(Records from a data source)

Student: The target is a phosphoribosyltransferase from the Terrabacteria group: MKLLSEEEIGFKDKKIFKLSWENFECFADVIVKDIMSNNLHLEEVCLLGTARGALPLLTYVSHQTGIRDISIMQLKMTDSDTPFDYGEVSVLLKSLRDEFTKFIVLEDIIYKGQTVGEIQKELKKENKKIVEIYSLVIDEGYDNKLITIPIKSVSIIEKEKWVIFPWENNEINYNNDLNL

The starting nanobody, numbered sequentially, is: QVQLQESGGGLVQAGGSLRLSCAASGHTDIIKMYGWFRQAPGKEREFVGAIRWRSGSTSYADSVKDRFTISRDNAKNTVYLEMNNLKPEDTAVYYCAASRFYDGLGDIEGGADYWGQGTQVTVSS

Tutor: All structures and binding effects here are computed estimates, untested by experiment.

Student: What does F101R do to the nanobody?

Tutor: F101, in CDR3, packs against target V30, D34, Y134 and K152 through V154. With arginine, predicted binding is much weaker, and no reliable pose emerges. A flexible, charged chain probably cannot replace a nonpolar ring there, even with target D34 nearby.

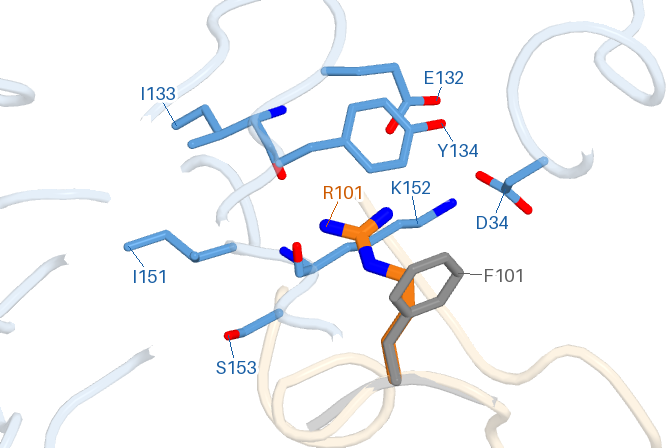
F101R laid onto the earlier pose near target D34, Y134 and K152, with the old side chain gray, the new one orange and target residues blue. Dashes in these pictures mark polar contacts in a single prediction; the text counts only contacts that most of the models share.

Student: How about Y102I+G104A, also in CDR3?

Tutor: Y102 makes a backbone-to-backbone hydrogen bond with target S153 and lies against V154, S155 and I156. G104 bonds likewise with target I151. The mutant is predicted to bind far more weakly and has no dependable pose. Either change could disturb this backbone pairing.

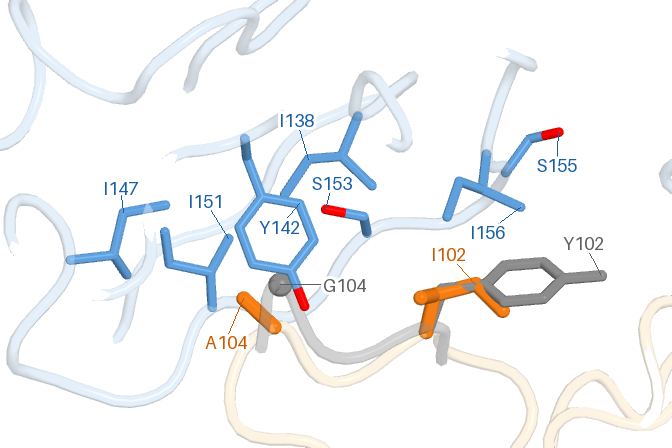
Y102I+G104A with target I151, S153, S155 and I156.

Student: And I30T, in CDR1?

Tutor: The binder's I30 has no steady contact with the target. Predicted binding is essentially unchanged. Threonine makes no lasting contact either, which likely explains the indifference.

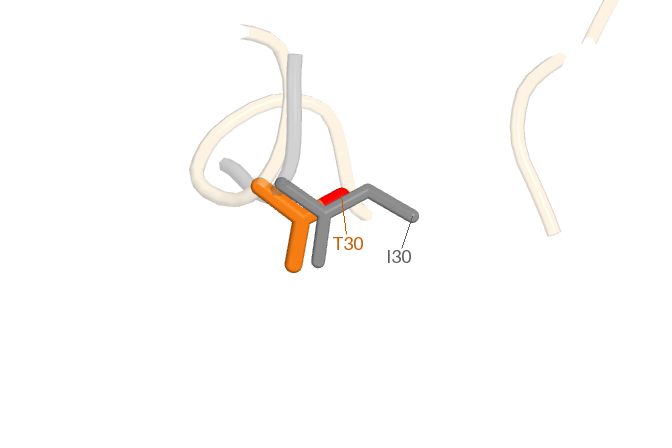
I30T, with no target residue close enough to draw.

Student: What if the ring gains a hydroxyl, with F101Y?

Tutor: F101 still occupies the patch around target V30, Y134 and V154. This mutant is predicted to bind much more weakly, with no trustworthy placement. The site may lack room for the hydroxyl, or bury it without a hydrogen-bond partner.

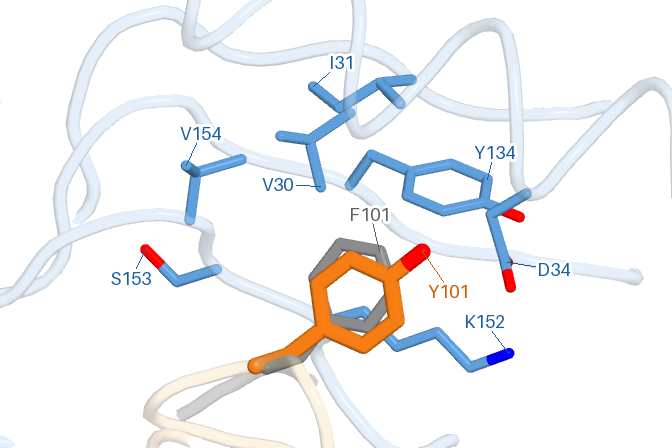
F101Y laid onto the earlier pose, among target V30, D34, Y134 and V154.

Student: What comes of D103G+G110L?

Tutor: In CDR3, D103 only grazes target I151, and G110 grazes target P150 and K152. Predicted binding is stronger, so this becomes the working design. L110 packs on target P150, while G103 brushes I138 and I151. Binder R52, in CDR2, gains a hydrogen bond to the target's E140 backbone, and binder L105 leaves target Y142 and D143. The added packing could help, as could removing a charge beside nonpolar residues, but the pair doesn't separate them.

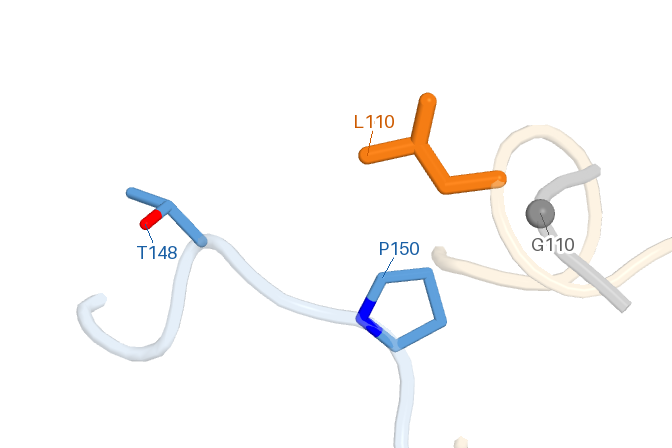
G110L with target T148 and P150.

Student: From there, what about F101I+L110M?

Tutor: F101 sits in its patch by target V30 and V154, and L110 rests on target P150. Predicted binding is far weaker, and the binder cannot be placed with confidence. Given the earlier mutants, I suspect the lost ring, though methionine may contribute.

### YOUR INSTRUCTIONS
Pictures omitted, give the entries again exactly.

### EXERCISE RESULT
Student: The target is a phosphoribosyltransferase from the Terrabacteria group: MKLLSEEEIGFKDKKIFKLSWENFECFADVIVKDIMSNNLHLEEVCLLGTARGALPLLTYVSHQTGIRDISIMQLKMTDSDTPFDYGEVSVLLKSLRDEFTKFIVLEDIIYKGQTVGEIQKELKKENKKIVEIYSLVIDEGYDNKLITIPIKSVSIIEKEKWVIFPWENNEINYNNDLNL

The starting nanobody, numbered sequentially, is: QVQLQESGGGLVQAGGSLRLSCAASGHTDIIKMYGWFRQAPGKEREFVGAIRWRSGSTSYADSVKDRFTISRDNAKNTVYLEMNNLKPEDTAVYYCAASRFYDGLGDIEGGADYWGQGTQVTVSS

Tutor: All structures and binding effects here are computed estimates, untested by experiment.

Student: What does F101R do to the nanobody?

Tutor: F101, in CDR3, packs against target V30, D34, Y134 and K152 through V154. With arginine, predicted binding is much weaker, and no reliable pose emerges. A flexible, charged chain probably cannot replace a nonpolar ring there, even with target D34 nearby.

F101R laid onto the earlier pose near target D34, Y134 and K152, with the old side chain gray, the new one orange and target residues blue. Dashes in these pictures mark polar contacts in a single prediction; the text counts only contacts that most of the models share.

Student: How about Y102I+G104A, also in CDR3?

Tutor: Y102 makes a backbone-to-backbone hydrogen bond with target S153 and lies against V154, S155 and I156. G104 bonds likewise with target I151. The mutant is predicted to bind far more weakly and has no dependable pose. Either change could disturb this backbone pairing.

Y102I+G104A with target I151, S153, S155 and I156.

Student: And I30T, in CDR1?

Tutor: The binder's I30 has no steady contact with the target. Predicted binding is essentially unchanged. Threonine makes no lasting contact either, which likely explains the indifference.

I30T, with no target residue close enough to draw.

Student: What if the ring gains a hydroxyl, with F101Y?

Tutor: F101 still occupies the patch around target V30, Y134 and V154. This mutant is predicted to bind much more weakly, with no trustworthy placement. The site may lack room for the hydroxyl, or bury it without a hydrogen-bond partner.

F101Y laid onto the earlier pose, among target V30, D34, Y134 and V154.

Student: What comes of D103G+G110L?

Tutor: In CDR3, D103 only grazes target I151, and G110 grazes target P150 and K152. Predicted binding is stronger, so this becomes the working design. L110 packs on target P150, while G103 brushes I138 and I151. Binder R52, in CDR2, gains a hydrogen bond to the target's E140 backbone, and binder L105 leaves target Y142 and D143. The added packing could help, as could removing a charge beside nonpolar residues, but the pair doesn't separate them.

G110L with target T148 and P150.

Student: From there, what about F101I+L110M?

Tutor: F101 sits in its patch by target V30 and V154, and L110 rests on target P150. Predicted binding is far weaker, and the binder cannot be placed with confidence. Given the earlier mutants, I suspect the lost ring, though methionine may contribute.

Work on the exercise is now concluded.